▸ PROBLEM REQUIREMENTS: From the listing, collect all lines containing the word "outcomes".

____ INPUT FOR THIS TASK

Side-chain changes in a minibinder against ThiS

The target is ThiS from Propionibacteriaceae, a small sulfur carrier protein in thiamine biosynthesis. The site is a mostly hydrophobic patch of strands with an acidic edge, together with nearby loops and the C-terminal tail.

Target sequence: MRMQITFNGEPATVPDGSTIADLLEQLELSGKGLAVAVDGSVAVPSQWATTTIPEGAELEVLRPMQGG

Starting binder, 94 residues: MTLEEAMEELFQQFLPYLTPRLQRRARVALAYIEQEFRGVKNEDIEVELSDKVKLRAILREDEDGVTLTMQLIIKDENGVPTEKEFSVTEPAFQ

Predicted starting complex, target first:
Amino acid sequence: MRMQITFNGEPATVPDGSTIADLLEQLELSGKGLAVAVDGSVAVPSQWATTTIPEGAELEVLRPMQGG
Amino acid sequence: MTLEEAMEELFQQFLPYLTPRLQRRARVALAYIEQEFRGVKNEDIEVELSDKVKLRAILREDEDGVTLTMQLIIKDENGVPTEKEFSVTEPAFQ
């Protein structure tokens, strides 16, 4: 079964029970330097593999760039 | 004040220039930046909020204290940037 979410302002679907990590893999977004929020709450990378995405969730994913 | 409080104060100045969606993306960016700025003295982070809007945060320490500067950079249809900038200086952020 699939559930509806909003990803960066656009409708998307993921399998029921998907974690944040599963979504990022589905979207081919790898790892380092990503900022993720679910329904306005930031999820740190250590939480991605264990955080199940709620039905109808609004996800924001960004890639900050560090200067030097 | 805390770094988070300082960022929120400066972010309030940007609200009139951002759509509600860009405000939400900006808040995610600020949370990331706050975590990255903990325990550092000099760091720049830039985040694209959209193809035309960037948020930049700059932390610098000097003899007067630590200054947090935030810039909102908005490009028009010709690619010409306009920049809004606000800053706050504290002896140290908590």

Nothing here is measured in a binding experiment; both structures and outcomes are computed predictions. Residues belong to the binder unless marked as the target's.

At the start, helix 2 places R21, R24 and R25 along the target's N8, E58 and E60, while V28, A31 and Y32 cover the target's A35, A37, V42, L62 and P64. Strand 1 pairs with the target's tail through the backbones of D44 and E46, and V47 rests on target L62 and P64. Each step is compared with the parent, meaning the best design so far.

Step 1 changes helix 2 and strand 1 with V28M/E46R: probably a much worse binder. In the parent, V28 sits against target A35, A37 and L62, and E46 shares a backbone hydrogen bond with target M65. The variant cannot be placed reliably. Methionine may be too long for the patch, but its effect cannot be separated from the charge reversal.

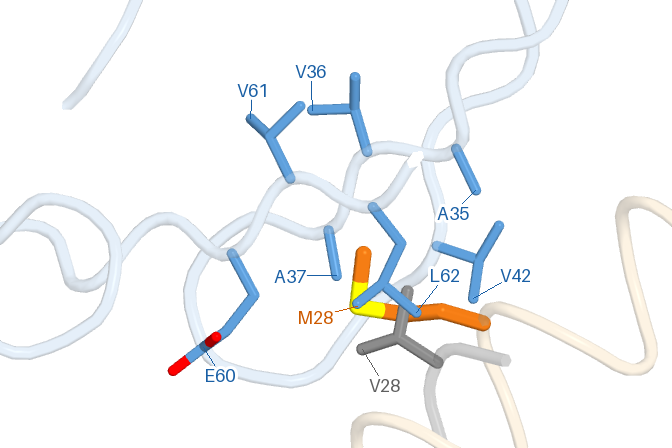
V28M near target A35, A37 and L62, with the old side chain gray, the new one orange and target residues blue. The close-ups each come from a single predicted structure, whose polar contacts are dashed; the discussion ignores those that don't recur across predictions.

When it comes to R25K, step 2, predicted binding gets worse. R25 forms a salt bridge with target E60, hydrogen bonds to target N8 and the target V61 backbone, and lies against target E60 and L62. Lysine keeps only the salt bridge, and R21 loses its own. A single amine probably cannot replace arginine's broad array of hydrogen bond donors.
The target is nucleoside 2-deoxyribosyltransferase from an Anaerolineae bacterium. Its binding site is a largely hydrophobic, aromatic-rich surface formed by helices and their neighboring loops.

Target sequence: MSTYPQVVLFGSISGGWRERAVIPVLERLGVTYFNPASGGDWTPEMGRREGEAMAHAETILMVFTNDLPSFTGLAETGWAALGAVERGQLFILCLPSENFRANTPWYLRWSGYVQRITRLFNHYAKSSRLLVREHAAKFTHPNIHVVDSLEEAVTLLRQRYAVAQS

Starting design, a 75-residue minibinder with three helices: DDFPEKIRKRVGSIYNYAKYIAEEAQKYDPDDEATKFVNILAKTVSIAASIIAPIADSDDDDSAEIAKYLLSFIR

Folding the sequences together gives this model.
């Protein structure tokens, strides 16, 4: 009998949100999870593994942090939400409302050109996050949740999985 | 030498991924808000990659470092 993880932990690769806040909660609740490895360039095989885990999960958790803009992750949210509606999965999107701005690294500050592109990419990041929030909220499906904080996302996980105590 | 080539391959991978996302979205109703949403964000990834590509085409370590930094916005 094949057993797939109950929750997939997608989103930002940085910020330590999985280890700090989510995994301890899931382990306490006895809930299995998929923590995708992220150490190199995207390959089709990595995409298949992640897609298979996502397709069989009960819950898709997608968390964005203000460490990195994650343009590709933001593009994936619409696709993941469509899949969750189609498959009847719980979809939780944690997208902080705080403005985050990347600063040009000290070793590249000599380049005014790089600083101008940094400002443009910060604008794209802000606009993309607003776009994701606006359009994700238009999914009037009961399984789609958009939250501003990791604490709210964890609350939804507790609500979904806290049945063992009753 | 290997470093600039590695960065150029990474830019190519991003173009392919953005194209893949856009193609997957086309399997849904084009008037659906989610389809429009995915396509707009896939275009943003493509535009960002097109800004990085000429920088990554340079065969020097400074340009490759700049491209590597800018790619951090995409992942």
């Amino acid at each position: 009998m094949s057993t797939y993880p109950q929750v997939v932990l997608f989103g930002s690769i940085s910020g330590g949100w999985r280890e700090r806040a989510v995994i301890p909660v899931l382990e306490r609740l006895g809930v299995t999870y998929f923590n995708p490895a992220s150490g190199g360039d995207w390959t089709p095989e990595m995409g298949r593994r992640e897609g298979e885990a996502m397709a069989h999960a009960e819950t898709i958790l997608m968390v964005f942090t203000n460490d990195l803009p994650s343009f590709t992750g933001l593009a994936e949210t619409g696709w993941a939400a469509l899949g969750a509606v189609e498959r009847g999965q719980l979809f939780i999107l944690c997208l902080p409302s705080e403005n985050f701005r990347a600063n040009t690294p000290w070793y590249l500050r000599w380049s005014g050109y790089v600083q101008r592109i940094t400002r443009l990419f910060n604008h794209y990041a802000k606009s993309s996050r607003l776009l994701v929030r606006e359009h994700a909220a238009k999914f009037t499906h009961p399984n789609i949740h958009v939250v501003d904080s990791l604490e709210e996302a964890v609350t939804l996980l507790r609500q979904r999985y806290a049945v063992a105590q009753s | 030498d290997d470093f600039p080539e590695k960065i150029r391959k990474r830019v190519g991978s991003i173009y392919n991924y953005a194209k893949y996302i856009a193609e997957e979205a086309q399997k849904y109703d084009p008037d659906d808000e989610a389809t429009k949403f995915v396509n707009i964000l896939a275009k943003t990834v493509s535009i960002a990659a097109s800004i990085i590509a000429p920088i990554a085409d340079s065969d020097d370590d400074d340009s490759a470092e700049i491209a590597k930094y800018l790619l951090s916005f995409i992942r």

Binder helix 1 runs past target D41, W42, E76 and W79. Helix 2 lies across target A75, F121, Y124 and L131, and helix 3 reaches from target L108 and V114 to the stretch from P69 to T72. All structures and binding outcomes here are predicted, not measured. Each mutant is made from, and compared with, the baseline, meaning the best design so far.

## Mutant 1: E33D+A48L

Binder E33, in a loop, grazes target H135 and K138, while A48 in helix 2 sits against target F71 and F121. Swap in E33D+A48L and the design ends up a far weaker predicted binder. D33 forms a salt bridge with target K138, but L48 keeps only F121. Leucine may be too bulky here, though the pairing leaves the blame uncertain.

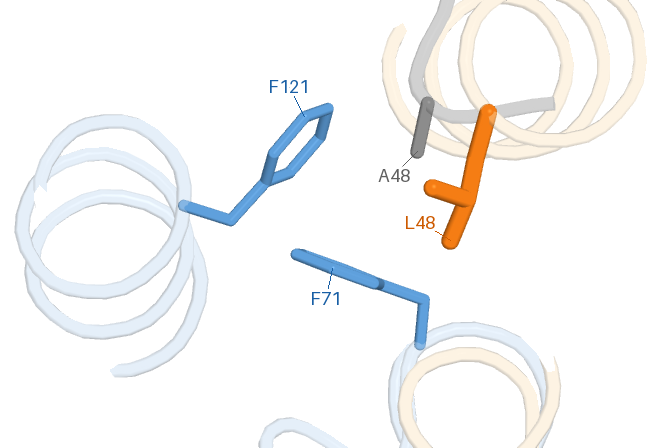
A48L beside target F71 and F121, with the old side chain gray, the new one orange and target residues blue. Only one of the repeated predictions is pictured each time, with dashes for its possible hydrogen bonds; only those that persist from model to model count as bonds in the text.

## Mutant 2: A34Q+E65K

________

▸ SOLUTION TO THIS PROBLEM:
Nothing here is measured in a binding experiment; both structures and outcomes are computed predictions. Residues belong to the binder unless marked as the target's.
Binder helix 1 runs past target D41, W42, E76 and W79. Helix 2 lies across target A75, F121, Y124 and L131, and helix 3 reaches from target L108 and V114 to the stretch from P69 to T72. All structures and binding outcomes here are predicted, not measured. Each mutant is made from, and compared with, the baseline, meaning the best design so far.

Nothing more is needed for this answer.